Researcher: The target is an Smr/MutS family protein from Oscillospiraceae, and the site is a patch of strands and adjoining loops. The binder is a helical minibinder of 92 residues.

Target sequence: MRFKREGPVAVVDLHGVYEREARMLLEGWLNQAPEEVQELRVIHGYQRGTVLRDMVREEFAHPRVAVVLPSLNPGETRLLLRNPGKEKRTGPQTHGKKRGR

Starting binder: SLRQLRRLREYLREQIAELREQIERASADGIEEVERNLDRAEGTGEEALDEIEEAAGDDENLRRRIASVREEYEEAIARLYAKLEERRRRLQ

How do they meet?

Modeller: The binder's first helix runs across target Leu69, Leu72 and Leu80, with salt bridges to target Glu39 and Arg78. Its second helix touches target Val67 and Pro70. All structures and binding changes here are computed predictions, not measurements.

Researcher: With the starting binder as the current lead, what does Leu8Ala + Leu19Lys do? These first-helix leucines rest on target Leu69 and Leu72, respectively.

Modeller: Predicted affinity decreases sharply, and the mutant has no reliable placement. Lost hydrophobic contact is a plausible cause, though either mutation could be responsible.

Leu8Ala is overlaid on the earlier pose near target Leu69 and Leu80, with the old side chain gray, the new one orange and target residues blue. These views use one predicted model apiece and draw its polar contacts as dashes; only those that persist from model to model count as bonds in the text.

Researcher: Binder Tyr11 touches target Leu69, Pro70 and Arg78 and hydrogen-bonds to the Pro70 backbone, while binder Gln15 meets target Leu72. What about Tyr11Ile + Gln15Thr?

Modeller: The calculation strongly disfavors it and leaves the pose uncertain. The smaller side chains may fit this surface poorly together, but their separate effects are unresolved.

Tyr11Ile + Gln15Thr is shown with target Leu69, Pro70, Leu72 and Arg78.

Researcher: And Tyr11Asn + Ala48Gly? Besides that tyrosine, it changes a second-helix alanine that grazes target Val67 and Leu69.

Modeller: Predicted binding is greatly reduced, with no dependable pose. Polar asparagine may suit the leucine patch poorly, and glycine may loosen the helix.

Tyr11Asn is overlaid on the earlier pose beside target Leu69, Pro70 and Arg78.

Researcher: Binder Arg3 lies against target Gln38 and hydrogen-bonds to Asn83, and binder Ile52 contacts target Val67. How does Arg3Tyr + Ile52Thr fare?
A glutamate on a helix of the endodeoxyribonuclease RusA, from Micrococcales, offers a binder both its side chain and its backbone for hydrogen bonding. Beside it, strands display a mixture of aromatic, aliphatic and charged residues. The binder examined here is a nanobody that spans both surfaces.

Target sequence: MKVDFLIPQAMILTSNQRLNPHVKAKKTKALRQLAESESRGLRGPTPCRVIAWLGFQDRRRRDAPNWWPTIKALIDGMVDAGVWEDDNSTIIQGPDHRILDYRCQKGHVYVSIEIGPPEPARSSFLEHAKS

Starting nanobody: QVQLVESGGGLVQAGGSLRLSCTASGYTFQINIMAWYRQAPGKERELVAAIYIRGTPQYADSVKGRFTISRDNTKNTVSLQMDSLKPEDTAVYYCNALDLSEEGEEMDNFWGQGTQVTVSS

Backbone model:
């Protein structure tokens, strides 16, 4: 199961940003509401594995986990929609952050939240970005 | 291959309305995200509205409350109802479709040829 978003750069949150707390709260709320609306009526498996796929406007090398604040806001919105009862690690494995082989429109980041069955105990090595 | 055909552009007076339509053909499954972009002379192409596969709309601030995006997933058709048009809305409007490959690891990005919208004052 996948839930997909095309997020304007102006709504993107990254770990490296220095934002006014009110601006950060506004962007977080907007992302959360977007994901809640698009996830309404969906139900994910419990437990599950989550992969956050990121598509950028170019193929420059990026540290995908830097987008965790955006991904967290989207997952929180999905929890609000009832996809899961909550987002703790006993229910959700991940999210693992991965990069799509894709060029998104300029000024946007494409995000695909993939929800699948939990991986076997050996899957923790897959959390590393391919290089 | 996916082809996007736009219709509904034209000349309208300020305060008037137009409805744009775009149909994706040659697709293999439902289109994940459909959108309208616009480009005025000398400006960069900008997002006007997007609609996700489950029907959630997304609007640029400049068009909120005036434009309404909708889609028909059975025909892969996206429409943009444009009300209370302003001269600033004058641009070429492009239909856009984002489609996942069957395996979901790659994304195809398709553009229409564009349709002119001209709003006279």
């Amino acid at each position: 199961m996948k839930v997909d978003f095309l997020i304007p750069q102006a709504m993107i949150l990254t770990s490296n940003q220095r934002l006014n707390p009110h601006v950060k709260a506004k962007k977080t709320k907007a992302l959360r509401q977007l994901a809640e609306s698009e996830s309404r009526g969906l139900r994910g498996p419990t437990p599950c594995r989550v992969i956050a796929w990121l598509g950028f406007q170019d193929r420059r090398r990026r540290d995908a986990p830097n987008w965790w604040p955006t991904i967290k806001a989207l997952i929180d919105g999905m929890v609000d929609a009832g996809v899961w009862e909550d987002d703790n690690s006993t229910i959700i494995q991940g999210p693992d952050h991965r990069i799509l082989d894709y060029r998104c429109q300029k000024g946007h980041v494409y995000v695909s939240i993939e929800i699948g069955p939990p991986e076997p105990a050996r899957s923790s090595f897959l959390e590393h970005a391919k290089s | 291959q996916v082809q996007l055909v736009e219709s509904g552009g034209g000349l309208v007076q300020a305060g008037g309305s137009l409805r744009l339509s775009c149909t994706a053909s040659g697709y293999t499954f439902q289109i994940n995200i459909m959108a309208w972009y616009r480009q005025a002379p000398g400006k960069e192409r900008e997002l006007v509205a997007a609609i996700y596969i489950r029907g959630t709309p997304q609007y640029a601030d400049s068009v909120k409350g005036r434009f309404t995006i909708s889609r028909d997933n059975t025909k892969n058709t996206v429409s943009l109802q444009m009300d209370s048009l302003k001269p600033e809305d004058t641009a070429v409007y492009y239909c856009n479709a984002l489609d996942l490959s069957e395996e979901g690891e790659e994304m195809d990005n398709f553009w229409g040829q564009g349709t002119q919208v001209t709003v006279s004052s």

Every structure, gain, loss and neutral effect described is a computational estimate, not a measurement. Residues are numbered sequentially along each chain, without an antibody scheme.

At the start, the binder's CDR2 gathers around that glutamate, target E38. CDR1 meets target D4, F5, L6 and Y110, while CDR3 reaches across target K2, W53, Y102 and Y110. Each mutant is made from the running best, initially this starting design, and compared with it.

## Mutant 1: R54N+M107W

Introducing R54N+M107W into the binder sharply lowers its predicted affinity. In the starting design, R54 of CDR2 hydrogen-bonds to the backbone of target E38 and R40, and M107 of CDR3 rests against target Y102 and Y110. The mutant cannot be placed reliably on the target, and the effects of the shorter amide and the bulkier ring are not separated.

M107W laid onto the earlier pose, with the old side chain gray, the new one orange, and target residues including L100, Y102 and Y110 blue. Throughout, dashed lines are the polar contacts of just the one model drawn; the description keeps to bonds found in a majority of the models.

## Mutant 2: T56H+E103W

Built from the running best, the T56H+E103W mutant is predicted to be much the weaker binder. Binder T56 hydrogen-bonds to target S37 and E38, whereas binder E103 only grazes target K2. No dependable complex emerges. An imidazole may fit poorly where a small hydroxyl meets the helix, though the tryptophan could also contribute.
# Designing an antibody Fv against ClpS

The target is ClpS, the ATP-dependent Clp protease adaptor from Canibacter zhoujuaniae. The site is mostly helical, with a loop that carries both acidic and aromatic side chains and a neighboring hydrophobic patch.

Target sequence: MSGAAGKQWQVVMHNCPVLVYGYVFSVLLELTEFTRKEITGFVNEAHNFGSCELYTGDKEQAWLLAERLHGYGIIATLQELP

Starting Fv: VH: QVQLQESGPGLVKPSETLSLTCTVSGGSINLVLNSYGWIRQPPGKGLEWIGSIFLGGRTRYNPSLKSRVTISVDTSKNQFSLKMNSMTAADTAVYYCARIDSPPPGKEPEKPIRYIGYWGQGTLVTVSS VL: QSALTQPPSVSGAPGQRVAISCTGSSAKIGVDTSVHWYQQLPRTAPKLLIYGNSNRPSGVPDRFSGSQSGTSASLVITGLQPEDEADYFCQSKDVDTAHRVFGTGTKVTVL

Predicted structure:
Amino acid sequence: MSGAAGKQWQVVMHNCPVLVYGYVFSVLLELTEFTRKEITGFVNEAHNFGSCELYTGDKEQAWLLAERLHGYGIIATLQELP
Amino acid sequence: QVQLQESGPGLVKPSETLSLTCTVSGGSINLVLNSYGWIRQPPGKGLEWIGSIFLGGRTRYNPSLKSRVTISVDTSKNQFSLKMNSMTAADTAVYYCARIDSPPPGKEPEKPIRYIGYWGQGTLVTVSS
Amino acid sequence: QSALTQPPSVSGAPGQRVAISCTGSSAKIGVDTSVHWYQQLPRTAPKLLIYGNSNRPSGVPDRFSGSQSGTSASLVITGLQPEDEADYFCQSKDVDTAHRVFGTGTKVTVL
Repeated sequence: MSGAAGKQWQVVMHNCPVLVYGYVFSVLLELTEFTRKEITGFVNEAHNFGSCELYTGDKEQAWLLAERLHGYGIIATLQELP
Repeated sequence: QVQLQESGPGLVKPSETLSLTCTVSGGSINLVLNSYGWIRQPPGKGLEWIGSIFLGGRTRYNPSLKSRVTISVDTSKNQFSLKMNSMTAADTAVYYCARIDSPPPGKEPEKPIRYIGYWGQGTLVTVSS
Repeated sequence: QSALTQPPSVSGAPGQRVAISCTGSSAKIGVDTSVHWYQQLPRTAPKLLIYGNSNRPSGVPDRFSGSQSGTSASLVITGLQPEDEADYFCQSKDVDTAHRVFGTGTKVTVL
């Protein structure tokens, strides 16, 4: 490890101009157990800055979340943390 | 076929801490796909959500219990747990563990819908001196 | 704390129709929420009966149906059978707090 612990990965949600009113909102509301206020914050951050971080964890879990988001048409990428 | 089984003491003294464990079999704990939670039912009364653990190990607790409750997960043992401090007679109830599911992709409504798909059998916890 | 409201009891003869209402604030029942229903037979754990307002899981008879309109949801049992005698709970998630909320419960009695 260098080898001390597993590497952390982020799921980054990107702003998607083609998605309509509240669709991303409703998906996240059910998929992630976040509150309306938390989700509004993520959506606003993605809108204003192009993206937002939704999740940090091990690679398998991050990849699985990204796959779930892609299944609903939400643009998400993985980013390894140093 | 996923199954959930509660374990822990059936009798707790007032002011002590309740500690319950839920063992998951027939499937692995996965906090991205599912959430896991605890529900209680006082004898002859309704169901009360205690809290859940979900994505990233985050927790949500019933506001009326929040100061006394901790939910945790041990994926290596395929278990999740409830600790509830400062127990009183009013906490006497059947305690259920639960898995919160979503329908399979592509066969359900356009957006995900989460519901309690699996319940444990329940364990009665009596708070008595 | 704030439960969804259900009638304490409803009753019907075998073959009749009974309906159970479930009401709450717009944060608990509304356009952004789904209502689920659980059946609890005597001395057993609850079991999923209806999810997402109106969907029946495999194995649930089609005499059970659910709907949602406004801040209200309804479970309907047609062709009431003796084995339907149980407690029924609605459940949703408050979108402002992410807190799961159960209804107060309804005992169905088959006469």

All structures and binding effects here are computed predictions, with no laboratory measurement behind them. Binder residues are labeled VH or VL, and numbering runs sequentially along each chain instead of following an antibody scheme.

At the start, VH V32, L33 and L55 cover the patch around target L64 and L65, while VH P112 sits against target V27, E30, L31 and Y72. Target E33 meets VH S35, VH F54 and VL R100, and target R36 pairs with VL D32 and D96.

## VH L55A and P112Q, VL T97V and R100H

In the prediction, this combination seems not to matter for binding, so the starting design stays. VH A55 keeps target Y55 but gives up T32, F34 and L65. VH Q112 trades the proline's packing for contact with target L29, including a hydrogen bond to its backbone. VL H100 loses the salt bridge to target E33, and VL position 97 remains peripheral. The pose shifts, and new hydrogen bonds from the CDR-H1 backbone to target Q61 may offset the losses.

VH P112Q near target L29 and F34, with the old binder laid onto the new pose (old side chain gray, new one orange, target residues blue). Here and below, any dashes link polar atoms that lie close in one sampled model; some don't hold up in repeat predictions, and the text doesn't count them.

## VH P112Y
..............................
▶ Exercise
From the data above, gather every line that includes the word "Repeated".

▶ Task response
Repeated sequence: MSGAAGKQWQVVMHNCPVLVYGYVFSVLLELTEFTRKEITGFVNEAHNFGSCELYTGDKEQAWLLAERLHGYGIIATLQELP
Repeated sequence: QVQLQESGPGLVKPSETLSLTCTVSGGSINLVLNSYGWIRQPPGKGLEWIGSIFLGGRTRYNPSLKSRVTISVDTSKNQFSLKMNSMTAADTAVYYCARIDSPPPGKEPEKPIRYIGYWGQGTLVTVSS
Repeated sequence: QSALTQPPSVSGAPGQRVAISCTGSSAKIGVDTSVHWYQQLPRTAPKLLIYGNSNRPSGVPDRFSGSQSGTSASLVITGLQPEDEADYFCQSKDVDTAHRVFGTGTKVTVL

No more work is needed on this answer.